Canna fumaria e permesso di costruire quando si può chiedere la demolizione
La sentenza riguarda la canna fumaria e permesso di costruire e l’eventuale obbligo di demolizione, il Tar Campania spiega quando il Comune può richiederla

Si ritorna sull’argomento dei permessi di costruire per realizzare opere in muratura in un condominio senza chiederne l’autorizzazione. A dare chiarimenti in merito questa volta è il Tar Campania.

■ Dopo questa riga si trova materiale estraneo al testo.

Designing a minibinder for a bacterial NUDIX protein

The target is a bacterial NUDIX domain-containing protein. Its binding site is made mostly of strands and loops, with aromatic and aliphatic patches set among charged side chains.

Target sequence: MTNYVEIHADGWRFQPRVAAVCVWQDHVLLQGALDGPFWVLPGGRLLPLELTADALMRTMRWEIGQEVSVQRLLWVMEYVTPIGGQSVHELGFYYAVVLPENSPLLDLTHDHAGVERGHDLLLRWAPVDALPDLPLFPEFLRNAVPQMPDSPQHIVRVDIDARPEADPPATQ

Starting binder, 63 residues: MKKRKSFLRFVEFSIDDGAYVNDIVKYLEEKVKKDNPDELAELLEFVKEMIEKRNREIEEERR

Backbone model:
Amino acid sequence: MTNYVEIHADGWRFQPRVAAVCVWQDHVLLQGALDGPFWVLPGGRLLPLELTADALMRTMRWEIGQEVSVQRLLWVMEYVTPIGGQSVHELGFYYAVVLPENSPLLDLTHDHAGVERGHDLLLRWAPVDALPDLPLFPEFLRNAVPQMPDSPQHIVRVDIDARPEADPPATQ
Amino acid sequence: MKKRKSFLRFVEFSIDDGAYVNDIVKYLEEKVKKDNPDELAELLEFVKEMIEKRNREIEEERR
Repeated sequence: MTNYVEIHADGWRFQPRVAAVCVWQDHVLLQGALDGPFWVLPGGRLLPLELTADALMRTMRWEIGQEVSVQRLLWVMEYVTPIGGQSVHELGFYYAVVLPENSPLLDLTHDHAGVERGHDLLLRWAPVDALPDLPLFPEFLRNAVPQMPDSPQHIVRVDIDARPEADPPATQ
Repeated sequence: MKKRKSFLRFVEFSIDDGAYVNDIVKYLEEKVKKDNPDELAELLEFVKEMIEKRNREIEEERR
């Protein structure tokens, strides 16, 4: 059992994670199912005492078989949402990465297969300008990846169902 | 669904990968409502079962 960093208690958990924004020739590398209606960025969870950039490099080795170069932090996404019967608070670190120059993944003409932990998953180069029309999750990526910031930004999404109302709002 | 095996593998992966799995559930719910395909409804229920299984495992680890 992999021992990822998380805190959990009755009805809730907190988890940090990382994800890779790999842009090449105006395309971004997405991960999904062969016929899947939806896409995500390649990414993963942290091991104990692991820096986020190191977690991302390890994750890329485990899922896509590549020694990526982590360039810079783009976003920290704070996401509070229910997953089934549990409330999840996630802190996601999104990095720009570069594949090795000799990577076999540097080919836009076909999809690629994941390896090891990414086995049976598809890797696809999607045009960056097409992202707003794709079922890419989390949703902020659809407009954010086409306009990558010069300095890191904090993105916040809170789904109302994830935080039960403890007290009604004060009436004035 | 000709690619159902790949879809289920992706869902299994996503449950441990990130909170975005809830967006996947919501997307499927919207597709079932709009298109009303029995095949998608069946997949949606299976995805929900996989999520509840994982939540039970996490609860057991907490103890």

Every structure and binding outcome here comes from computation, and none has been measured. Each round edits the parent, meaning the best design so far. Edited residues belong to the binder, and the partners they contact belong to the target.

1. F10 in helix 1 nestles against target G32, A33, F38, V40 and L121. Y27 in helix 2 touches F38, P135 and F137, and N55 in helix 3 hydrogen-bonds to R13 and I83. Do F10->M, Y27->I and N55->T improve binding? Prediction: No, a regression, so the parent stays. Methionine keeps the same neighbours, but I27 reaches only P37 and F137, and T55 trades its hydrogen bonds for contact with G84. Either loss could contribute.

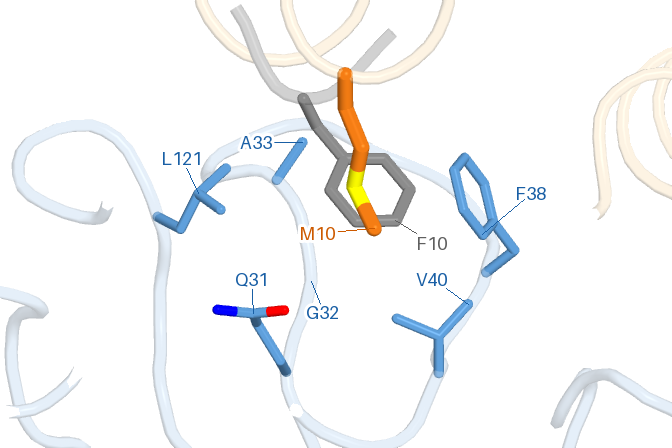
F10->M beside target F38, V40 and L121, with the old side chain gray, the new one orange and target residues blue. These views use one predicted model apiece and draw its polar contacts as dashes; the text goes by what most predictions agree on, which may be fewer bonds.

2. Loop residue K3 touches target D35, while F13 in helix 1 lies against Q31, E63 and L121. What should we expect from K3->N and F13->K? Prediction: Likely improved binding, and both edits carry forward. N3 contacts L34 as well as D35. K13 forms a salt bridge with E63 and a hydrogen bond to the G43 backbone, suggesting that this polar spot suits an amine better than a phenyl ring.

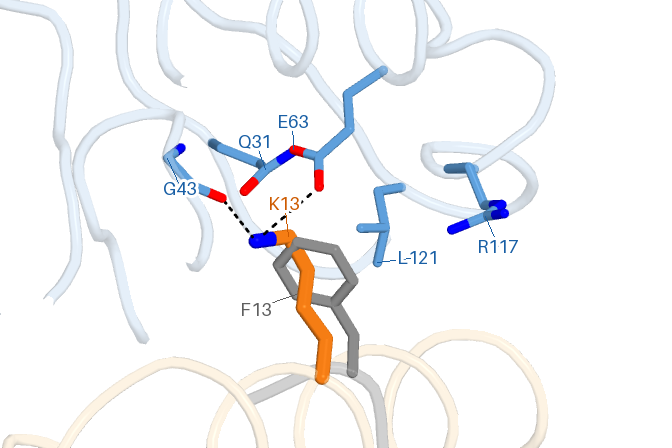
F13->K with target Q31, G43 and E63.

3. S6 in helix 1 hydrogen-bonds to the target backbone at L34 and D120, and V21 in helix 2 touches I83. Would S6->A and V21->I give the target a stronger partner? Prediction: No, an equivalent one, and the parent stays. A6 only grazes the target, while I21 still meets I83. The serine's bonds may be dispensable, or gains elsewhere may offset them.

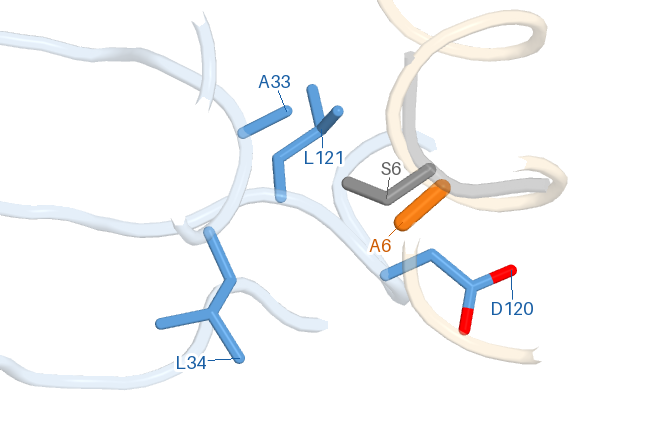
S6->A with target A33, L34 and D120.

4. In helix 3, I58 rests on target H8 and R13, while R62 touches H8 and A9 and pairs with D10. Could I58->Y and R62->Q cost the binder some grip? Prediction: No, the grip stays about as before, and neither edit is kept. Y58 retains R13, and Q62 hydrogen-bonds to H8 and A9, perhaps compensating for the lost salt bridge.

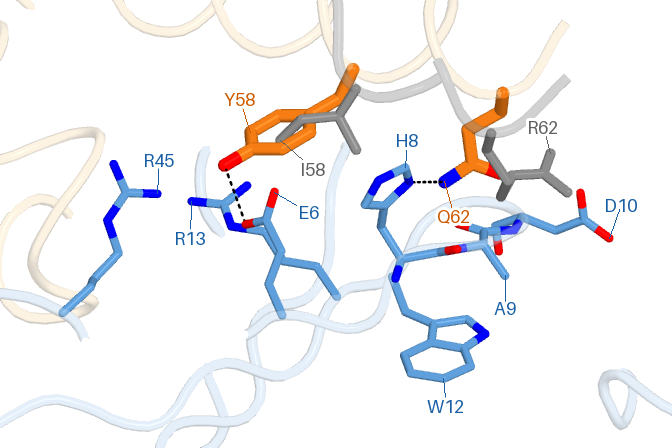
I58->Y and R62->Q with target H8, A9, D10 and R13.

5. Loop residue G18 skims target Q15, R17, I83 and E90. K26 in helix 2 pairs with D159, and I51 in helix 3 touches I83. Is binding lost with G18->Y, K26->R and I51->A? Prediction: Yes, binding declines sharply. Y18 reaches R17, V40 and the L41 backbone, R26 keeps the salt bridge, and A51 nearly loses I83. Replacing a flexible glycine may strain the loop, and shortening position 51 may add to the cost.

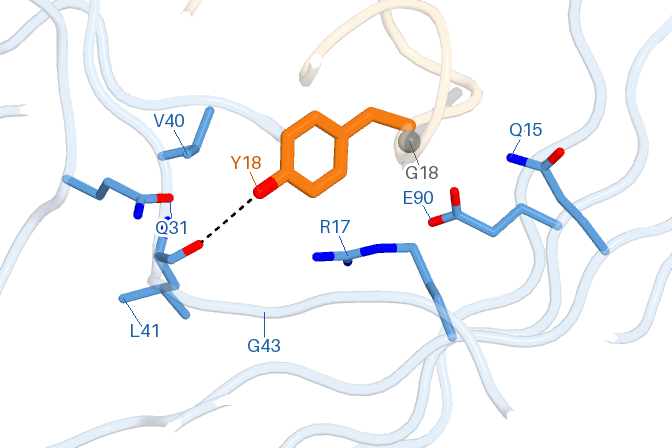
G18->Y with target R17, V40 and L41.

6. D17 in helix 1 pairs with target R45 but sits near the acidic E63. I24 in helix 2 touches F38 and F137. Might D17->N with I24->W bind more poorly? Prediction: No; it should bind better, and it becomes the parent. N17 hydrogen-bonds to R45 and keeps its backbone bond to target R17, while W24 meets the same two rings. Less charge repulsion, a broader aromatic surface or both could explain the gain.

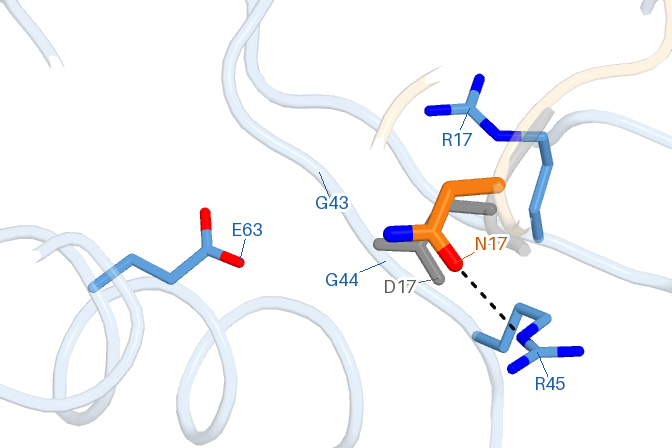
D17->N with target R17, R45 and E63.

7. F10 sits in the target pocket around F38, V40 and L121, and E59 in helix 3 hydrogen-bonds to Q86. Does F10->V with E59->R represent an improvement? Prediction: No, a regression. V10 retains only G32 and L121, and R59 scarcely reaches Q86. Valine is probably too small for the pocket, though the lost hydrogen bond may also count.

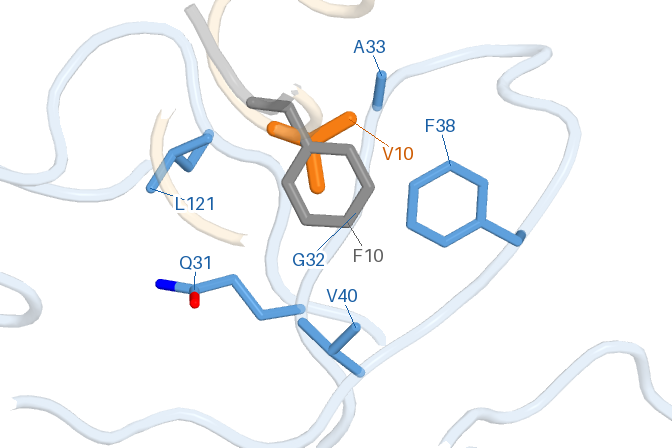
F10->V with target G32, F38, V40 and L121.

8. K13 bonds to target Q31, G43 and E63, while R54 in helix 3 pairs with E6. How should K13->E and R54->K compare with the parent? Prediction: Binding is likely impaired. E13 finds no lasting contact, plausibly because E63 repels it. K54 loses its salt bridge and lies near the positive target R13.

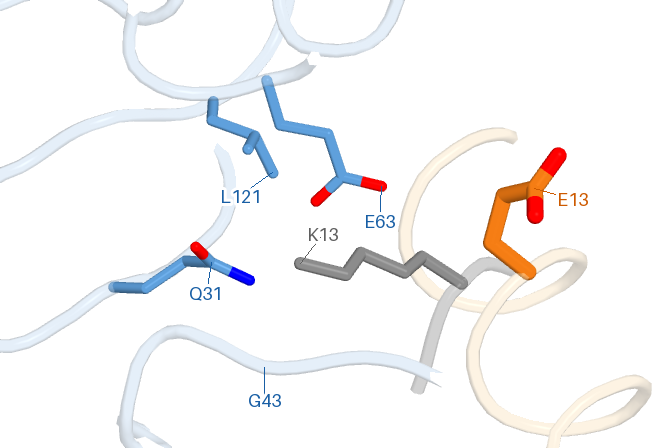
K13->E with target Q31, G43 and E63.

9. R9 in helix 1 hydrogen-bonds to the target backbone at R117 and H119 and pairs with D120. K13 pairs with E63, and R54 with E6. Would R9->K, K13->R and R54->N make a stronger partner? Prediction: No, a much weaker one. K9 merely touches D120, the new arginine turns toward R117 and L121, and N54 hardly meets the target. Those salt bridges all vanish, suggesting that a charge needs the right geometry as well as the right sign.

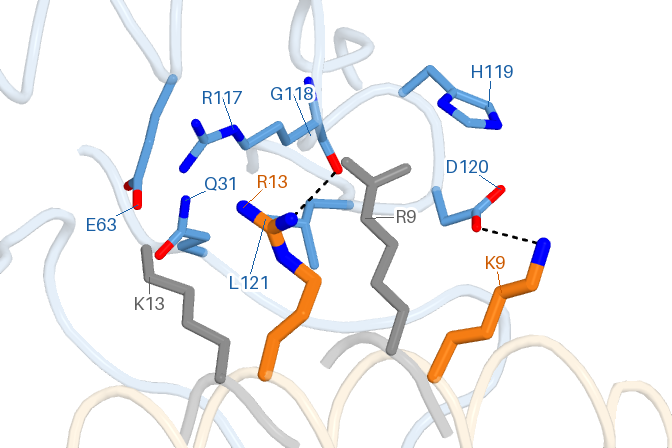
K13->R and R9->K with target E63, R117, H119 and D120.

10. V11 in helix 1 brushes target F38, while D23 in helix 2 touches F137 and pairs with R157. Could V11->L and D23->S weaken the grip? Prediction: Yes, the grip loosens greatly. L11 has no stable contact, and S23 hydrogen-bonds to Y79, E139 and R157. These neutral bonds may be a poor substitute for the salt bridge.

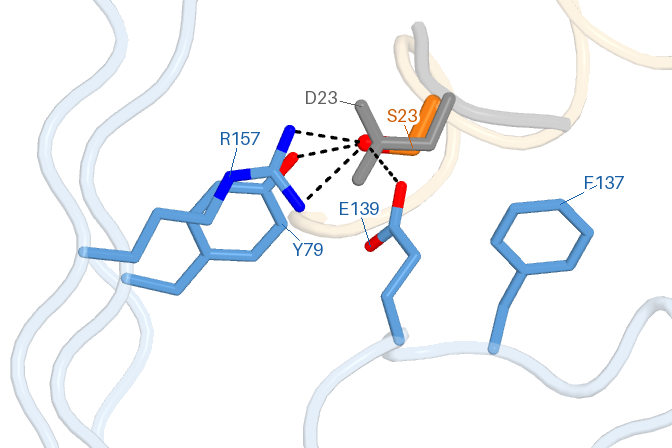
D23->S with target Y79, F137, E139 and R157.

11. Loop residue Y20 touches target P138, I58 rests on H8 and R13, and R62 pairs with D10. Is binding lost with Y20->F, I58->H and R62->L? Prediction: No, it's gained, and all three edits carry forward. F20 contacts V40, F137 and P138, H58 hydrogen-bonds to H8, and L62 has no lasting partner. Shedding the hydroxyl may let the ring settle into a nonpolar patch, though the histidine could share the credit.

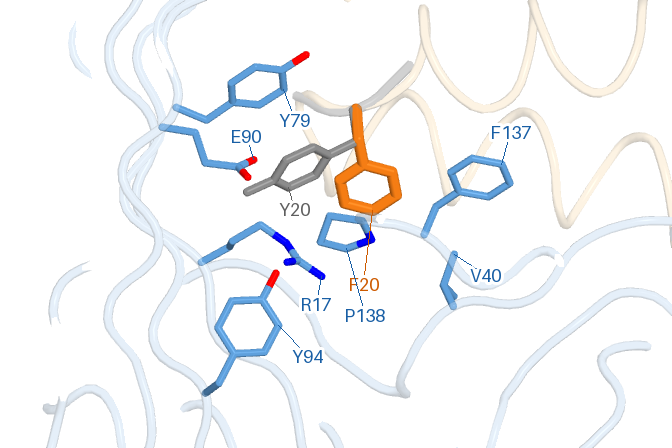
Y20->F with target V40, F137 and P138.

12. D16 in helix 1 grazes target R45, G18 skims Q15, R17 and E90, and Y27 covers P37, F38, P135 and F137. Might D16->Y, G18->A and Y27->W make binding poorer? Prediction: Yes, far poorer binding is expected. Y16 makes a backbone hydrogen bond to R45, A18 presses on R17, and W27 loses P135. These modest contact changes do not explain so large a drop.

Il caso preso in esame dai giudici riguardava la realizzazione di una canna fumaria da parte dei gestori di un pub, senza aver chiesto alcuna autorizzazione ai condomini dei piani superiori. Da qui partono le denunce per il fastidio arrecato ed i rischi per la salute pubblica. Inoltre, il Comune aveva già dato ordine di demolizione della canna fumaria incriminata. I chiarimenti arrivano dal Tar Campania con la sentenza 592/2019.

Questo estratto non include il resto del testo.